Include the meaning for CTCF in legend of figure 2.

Corrected Total Cell Fluorescence (CTCF) added to figure 2 legend to clarify use of abbreviation

1. Graphical Abstract was not provided. Kindly provide one in the
   correct format (PNG or JPEG, height x width 1000 x 600)

Graphical abstract has been added to the discussion portion of the manuscript
2.      Figures provided were of too low resolution (ie Fig 7. Words too small to be seen). Kindly revise.

All figures in the entire manuscript have been replaced with high resolution TIFF images (Please see response to comment 10 by reviewer 3 above)

3. 
       Manuscript was not formatted according to MDPI template

Entirety of manuscript has been reformatted according to MDPI formatting guidelines

4. 
       References are not formatted properly.

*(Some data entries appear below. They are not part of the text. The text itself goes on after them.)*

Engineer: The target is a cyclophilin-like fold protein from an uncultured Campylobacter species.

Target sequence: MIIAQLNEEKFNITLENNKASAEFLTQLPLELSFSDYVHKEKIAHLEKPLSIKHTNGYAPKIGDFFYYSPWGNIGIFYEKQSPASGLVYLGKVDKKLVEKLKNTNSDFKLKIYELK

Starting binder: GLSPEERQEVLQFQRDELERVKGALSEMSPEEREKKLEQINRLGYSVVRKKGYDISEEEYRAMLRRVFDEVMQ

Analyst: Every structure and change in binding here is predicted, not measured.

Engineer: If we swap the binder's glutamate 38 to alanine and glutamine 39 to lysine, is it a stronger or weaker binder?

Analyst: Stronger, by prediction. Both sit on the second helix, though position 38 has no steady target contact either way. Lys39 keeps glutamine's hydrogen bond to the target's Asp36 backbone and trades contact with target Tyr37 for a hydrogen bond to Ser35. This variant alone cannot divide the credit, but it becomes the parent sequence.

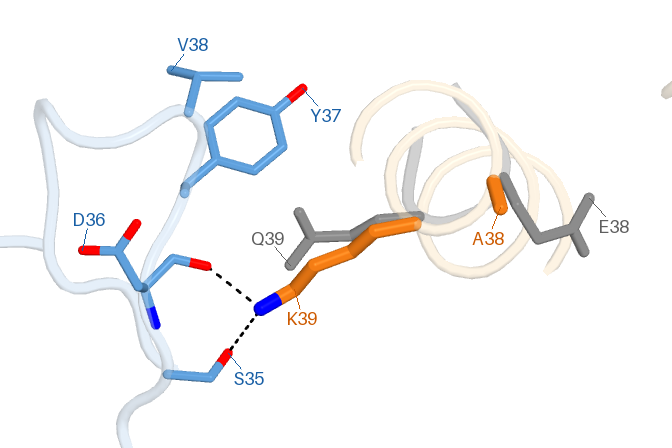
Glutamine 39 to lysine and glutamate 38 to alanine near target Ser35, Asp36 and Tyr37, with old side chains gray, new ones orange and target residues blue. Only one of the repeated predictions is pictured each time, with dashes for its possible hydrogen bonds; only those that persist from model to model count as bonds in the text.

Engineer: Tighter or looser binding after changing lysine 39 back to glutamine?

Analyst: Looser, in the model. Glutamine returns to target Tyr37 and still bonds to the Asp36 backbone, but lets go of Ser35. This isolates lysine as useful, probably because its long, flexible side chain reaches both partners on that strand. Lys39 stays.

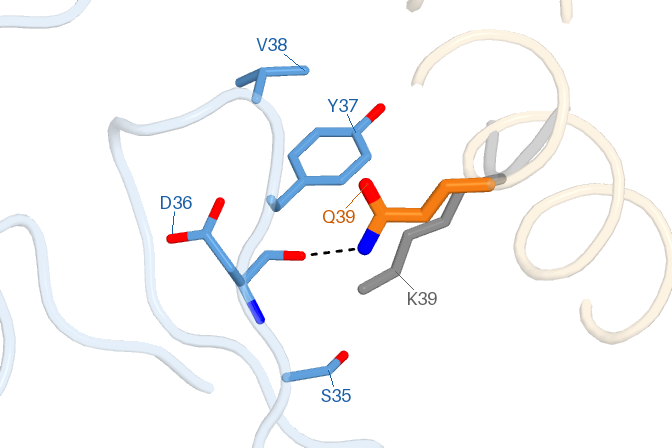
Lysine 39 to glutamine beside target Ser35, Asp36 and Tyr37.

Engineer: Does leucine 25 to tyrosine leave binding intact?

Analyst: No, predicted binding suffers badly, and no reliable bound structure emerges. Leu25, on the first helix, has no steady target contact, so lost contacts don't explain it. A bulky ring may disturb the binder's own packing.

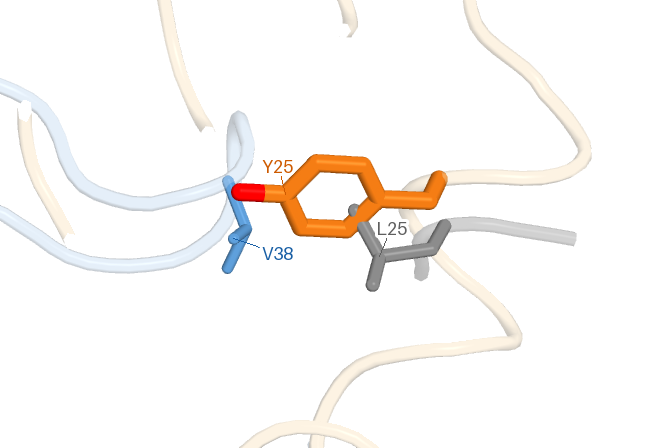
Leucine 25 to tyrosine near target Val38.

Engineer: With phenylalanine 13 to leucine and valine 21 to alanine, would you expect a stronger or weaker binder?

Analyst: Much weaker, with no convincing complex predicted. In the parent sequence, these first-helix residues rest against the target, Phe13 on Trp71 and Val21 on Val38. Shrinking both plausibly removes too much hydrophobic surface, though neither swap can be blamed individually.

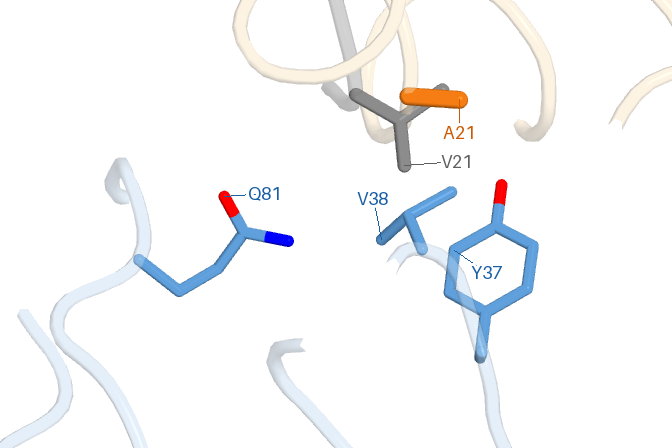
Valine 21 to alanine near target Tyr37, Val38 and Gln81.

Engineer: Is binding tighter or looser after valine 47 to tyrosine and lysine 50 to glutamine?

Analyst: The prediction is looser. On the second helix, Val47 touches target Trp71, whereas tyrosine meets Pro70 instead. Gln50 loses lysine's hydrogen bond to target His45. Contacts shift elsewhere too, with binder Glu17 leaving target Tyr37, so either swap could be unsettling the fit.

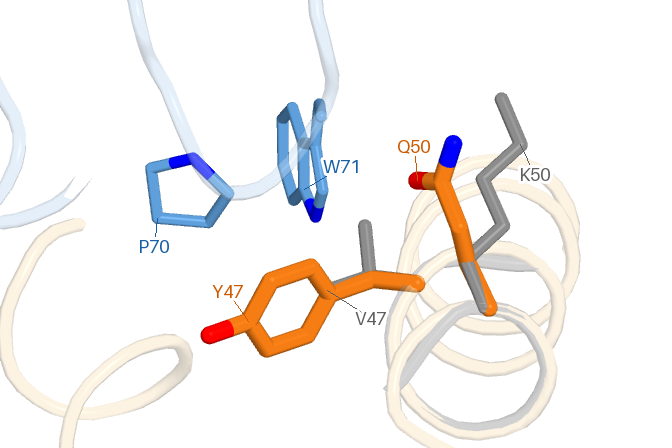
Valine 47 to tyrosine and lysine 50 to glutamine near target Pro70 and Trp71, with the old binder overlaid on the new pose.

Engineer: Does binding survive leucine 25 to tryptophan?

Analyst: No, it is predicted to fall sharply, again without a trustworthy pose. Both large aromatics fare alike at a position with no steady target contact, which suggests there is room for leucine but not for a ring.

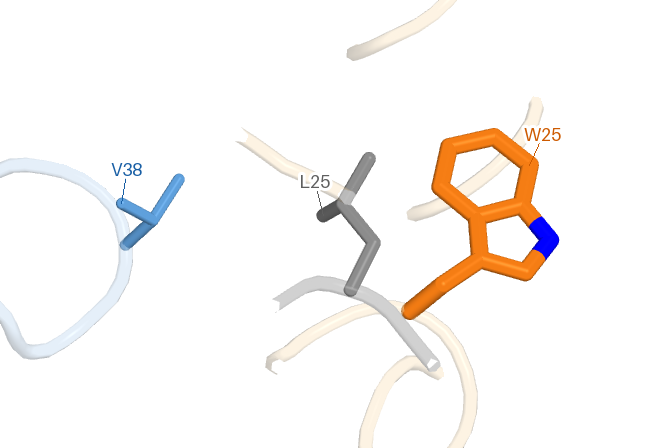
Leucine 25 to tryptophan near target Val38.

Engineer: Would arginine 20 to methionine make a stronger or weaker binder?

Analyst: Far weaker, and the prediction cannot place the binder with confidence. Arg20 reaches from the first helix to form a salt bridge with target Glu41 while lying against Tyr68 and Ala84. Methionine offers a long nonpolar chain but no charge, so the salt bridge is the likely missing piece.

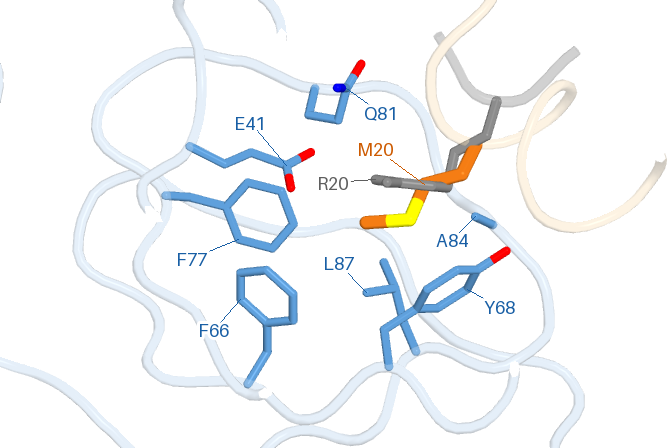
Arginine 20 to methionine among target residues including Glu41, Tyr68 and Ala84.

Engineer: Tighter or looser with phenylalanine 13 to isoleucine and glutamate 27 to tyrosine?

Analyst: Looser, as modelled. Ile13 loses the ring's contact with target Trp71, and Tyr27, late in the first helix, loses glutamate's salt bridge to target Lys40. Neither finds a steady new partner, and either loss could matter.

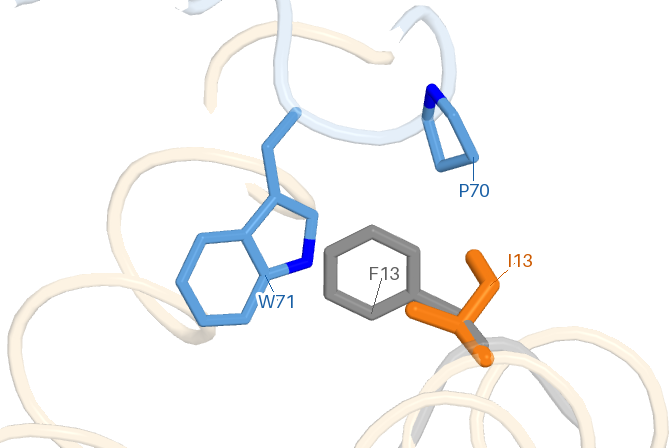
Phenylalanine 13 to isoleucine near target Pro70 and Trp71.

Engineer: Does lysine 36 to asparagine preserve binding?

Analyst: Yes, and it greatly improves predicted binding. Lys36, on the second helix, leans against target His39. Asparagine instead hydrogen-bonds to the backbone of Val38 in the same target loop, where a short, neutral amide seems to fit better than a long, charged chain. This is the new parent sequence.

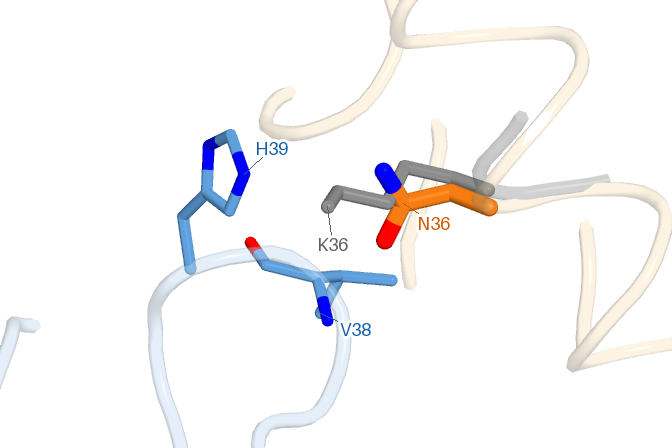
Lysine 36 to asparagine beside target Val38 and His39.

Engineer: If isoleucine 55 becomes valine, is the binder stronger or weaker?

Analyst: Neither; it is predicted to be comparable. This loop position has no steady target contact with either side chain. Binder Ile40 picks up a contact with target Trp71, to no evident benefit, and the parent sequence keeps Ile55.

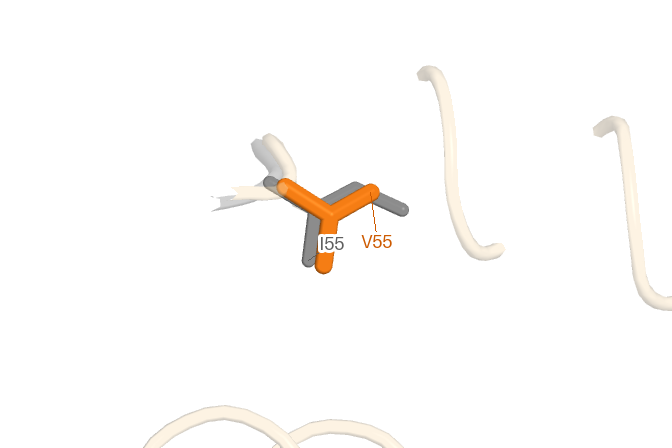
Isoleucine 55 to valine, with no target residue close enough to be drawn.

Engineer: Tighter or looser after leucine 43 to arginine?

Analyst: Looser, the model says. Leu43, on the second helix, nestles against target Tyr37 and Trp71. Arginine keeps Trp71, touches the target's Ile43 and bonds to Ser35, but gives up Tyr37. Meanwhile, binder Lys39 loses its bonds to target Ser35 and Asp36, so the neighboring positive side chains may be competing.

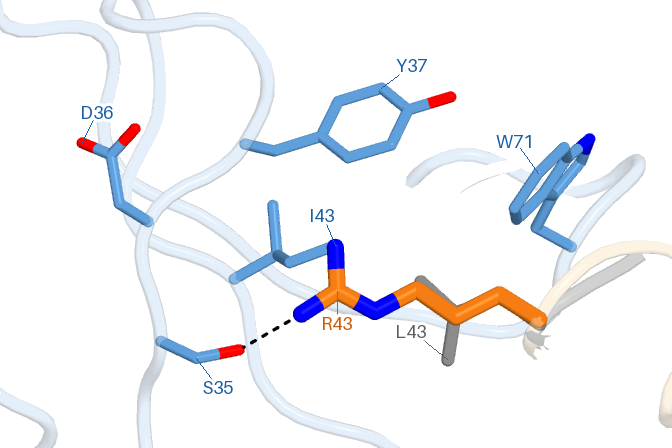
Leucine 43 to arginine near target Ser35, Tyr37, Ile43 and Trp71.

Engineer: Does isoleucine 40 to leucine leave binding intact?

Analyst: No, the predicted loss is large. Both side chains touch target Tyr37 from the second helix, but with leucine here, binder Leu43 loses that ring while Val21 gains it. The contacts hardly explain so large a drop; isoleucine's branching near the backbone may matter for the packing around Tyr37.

References used within this manuscript have been reformatted according to MDPI formatting guide
5.      Kindly provide originals for western blots.

All original western blots utilized within this manuscript have been provided as a supplementary figure (Fig S1) at the end of the manuscript.

Round 2

Reviewer 2 Report

None.

Reviewer 3 Report

Please find my comments about the revision of the manuscript entitled ‘Extracellular alterations in pH and K⁺ modify the murine brain endothelial cell’ by Wahl J. et al. The authors respond to all issues raised in my revision and performed the adequate alterations of the manuscript and the latter was improved.

Overall, I believe that the manuscript is ready for publication.